• _Prompt_
Please give the listing again in full, leaving out its images.

****

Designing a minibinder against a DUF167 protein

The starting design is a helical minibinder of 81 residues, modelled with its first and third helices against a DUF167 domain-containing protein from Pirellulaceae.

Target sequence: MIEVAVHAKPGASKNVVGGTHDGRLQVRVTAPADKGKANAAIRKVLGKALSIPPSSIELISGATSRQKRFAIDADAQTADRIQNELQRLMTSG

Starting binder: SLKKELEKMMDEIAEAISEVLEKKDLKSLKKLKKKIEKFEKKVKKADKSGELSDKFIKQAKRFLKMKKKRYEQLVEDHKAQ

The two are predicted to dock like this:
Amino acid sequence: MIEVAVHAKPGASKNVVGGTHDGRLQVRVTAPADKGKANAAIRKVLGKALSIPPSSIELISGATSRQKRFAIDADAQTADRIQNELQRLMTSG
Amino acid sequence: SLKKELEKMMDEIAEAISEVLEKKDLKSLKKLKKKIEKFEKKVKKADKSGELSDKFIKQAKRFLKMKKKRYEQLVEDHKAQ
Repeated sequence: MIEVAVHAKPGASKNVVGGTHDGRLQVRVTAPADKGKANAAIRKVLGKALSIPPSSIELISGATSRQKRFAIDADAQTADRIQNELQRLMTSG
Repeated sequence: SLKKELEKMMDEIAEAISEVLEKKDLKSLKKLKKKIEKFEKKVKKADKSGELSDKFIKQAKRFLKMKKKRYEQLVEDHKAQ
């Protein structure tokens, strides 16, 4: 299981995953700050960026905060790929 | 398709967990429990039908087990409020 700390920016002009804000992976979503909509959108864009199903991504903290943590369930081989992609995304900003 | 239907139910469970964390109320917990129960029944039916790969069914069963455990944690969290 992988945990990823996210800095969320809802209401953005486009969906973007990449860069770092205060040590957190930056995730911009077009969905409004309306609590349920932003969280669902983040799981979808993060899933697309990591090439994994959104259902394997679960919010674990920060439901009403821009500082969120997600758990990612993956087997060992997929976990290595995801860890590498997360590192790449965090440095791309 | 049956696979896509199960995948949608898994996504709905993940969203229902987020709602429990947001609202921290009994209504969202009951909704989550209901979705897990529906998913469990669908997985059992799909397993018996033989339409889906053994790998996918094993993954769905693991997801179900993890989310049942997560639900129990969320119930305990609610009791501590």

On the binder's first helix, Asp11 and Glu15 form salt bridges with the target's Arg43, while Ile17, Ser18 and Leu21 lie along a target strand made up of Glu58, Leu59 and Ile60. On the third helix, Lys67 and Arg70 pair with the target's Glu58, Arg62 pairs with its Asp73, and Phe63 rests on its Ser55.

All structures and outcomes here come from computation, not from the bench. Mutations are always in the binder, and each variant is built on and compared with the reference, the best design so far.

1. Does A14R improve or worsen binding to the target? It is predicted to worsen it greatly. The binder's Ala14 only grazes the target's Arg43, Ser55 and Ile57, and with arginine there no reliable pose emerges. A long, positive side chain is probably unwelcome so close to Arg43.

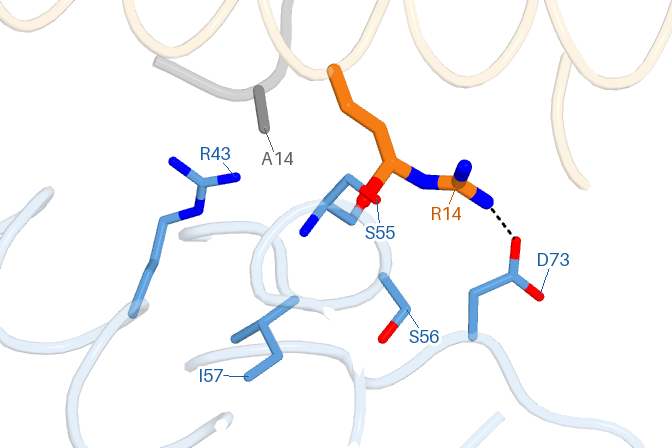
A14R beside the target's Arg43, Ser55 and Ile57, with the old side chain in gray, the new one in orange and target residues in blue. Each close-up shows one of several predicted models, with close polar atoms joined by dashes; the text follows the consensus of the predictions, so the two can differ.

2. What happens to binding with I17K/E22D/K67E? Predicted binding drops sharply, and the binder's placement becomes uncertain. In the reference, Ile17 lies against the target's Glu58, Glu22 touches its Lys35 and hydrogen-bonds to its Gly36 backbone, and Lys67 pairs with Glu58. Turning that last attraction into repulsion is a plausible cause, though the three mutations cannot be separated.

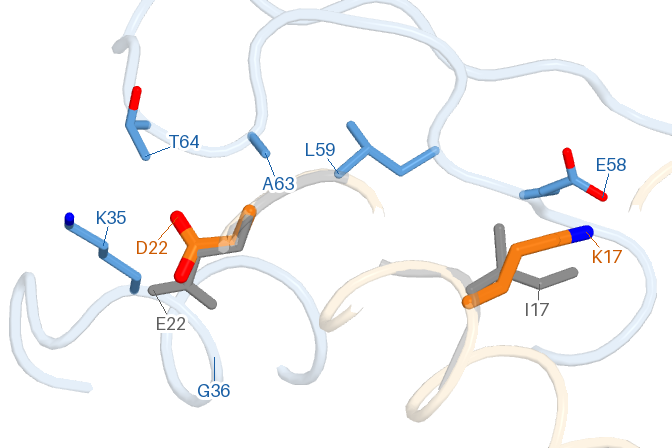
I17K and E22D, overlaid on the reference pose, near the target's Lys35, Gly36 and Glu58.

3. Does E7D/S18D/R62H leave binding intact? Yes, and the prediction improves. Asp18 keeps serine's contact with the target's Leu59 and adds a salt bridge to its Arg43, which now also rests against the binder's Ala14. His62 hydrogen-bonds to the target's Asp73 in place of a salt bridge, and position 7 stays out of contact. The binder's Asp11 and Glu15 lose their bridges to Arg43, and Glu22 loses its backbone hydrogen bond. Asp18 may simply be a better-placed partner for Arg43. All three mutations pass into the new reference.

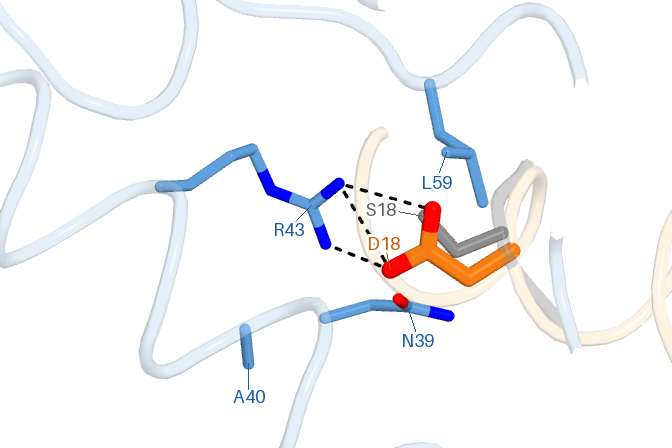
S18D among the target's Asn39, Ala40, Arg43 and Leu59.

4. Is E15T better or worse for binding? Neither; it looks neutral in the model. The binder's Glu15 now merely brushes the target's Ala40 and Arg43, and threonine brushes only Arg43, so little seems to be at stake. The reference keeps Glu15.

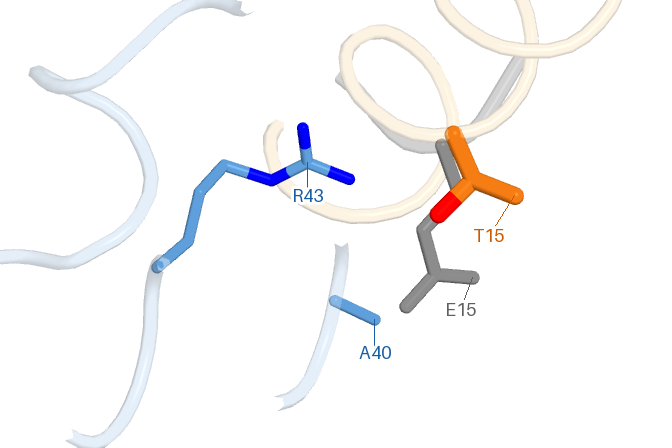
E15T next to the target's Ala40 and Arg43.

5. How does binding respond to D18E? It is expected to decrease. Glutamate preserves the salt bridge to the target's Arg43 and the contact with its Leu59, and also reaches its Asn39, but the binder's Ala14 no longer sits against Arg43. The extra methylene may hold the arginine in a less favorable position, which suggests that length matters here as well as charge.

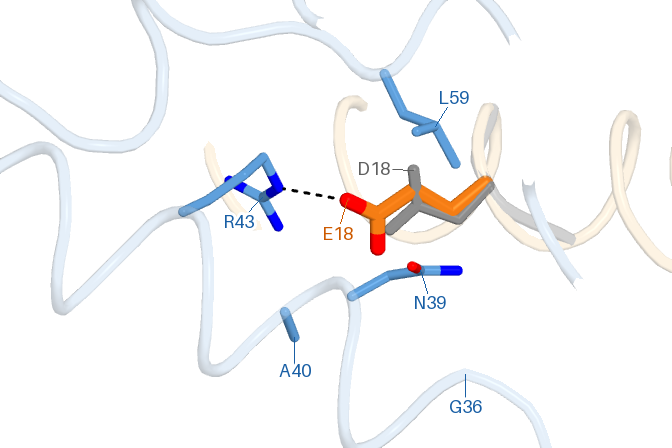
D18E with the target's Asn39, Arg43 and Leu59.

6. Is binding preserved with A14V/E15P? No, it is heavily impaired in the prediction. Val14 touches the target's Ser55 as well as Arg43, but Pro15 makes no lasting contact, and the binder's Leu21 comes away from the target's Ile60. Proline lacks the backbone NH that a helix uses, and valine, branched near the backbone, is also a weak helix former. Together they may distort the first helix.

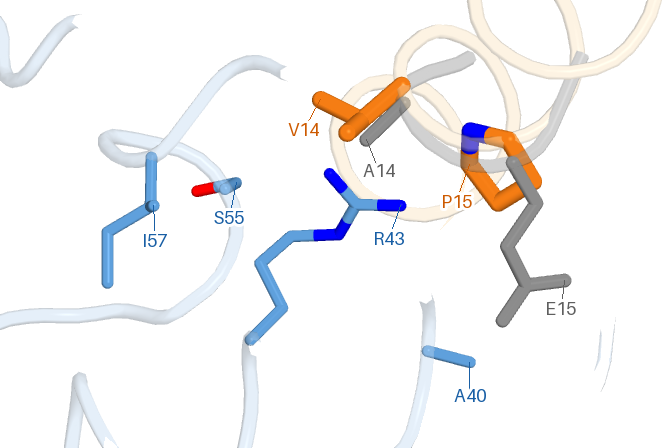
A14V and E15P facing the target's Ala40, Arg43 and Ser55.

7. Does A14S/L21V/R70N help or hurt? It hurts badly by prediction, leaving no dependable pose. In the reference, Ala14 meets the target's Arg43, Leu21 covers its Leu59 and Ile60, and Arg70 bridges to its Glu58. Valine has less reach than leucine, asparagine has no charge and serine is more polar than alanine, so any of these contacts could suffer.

****

• _Solution to the exercise_
Designing a minibinder against a DUF167 protein

The starting design is a helical minibinder of 81 residues, modelled with its first and third helices against a DUF167 domain-containing protein from Pirellulaceae.

Target sequence: MIEVAVHAKPGASKNVVGGTHDGRLQVRVTAPADKGKANAAIRKVLGKALSIPPSSIELISGATSRQKRFAIDADAQTADRIQNELQRLMTSG

Starting binder: SLKKELEKMMDEIAEAISEVLEKKDLKSLKKLKKKIEKFEKKVKKADKSGELSDKFIKQAKRFLKMKKKRYEQLVEDHKAQ

The two are predicted to dock like this:
Amino acid sequence: MIEVAVHAKPGASKNVVGGTHDGRLQVRVTAPADKGKANAAIRKVLGKALSIPPSSIELISGATSRQKRFAIDADAQTADRIQNELQRLMTSG
Amino acid sequence: SLKKELEKMMDEIAEAISEVLEKKDLKSLKKLKKKIEKFEKKVKKADKSGELSDKFIKQAKRFLKMKKKRYEQLVEDHKAQ
Repeated sequence: MIEVAVHAKPGASKNVVGGTHDGRLQVRVTAPADKGKANAAIRKVLGKALSIPPSSIELISGATSRQKRFAIDADAQTADRIQNELQRLMTSG
Repeated sequence: SLKKELEKMMDEIAEAISEVLEKKDLKSLKKLKKKIEKFEKKVKKADKSGELSDKFIKQAKRFLKMKKKRYEQLVEDHKAQ
């Protein structure tokens, strides 16, 4: 299981995953700050960026905060790929 | 398709967990429990039908087990409020 700390920016002009804000992976979503909509959108864009199903991504903290943590369930081989992609995304900003 | 239907139910469970964390109320917990129960029944039916790969069914069963455990944690969290 992988945990990823996210800095969320809802209401953005486009969906973007990449860069770092205060040590957190930056995730911009077009969905409004309306609590349920932003969280669902983040799981979808993060899933697309990591090439994994959104259902394997679960919010674990920060439901009403821009500082969120997600758990990612993956087997060992997929976990290595995801860890590498997360590192790449965090440095791309 | 049956696979896509199960995948949608898994996504709905993940969203229902987020709602429990947001609202921290009994209504969202009951909704989550209901979705897990529906998913469990669908997985059992799909397993018996033989339409889906053994790998996918094993993954769905693991997801179900993890989310049942997560639900129990969320119930305990609610009791501590």

On the binder's first helix, Asp11 and Glu15 form salt bridges with the target's Arg43, while Ile17, Ser18 and Leu21 lie along a target strand made up of Glu58, Leu59 and Ile60. On the third helix, Lys67 and Arg70 pair with the target's Glu58, Arg62 pairs with its Asp73, and Phe63 rests on its Ser55.

All structures and outcomes here come from computation, not from the bench. Mutations are always in the binder, and each variant is built on and compared with the reference, the best design so far.

1. Does A14R improve or worsen binding to the target? It is predicted to worsen it greatly. The binder's Ala14 only grazes the target's Arg43, Ser55 and Ile57, and with arginine there no reliable pose emerges. A long, positive side chain is probably unwelcome so close to Arg43.

A14R beside the target's Arg43, Ser55 and Ile57, with the old side chain in gray, the new one in orange and target residues in blue. Each close-up shows one of several predicted models, with close polar atoms joined by dashes; the text follows the consensus of the predictions, so the two can differ.

2. What happens to binding with I17K/E22D/K67E? Predicted binding drops sharply, and the binder's placement becomes uncertain. In the reference, Ile17 lies against the target's Glu58, Glu22 touches its Lys35 and hydrogen-bonds to its Gly36 backbone, and Lys67 pairs with Glu58. Turning that last attraction into repulsion is a plausible cause, though the three mutations cannot be separated.

I17K and E22D, overlaid on the reference pose, near the target's Lys35, Gly36 and Glu58.

3. Does E7D/S18D/R62H leave binding intact? Yes, and the prediction improves. Asp18 keeps serine's contact with the target's Leu59 and adds a salt bridge to its Arg43, which now also rests against the binder's Ala14. His62 hydrogen-bonds to the target's Asp73 in place of a salt bridge, and position 7 stays out of contact. The binder's Asp11 and Glu15 lose their bridges to Arg43, and Glu22 loses its backbone hydrogen bond. Asp18 may simply be a better-placed partner for Arg43. All three mutations pass into the new reference.

S18D among the target's Asn39, Ala40, Arg43 and Leu59.

4. Is E15T better or worse for binding? Neither; it looks neutral in the model. The binder's Glu15 now merely brushes the target's Ala40 and Arg43, and threonine brushes only Arg43, so little seems to be at stake. The reference keeps Glu15.

E15T next to the target's Ala40 and Arg43.

5. How does binding respond to D18E? It is expected to decrease. Glutamate preserves the salt bridge to the target's Arg43 and the contact with its Leu59, and also reaches its Asn39, but the binder's Ala14 no longer sits against Arg43. The extra methylene may hold the arginine in a less favorable position, which suggests that length matters here as well as charge.

D18E with the target's Asn39, Arg43 and Leu59.

6. Is binding preserved with A14V/E15P? No, it is heavily impaired in the prediction. Val14 touches the target's Ser55 as well as Arg43, but Pro15 makes no lasting contact, and the binder's Leu21 comes away from the target's Ile60. Proline lacks the backbone NH that a helix uses, and valine, branched near the backbone, is also a weak helix former. Together they may distort the first helix.

A14V and E15P facing the target's Ala40, Arg43 and Ser55.

7. Does A14S/L21V/R70N help or hurt? It hurts badly by prediction, leaving no dependable pose. In the reference, Ala14 meets the target's Arg43, Leu21 covers its Leu59 and Ile60, and Arg70 bridges to its Glu58. Valine has less reach than leucine, asparagine has no charge and serine is more polar than alanine, so any of these contacts could suffer.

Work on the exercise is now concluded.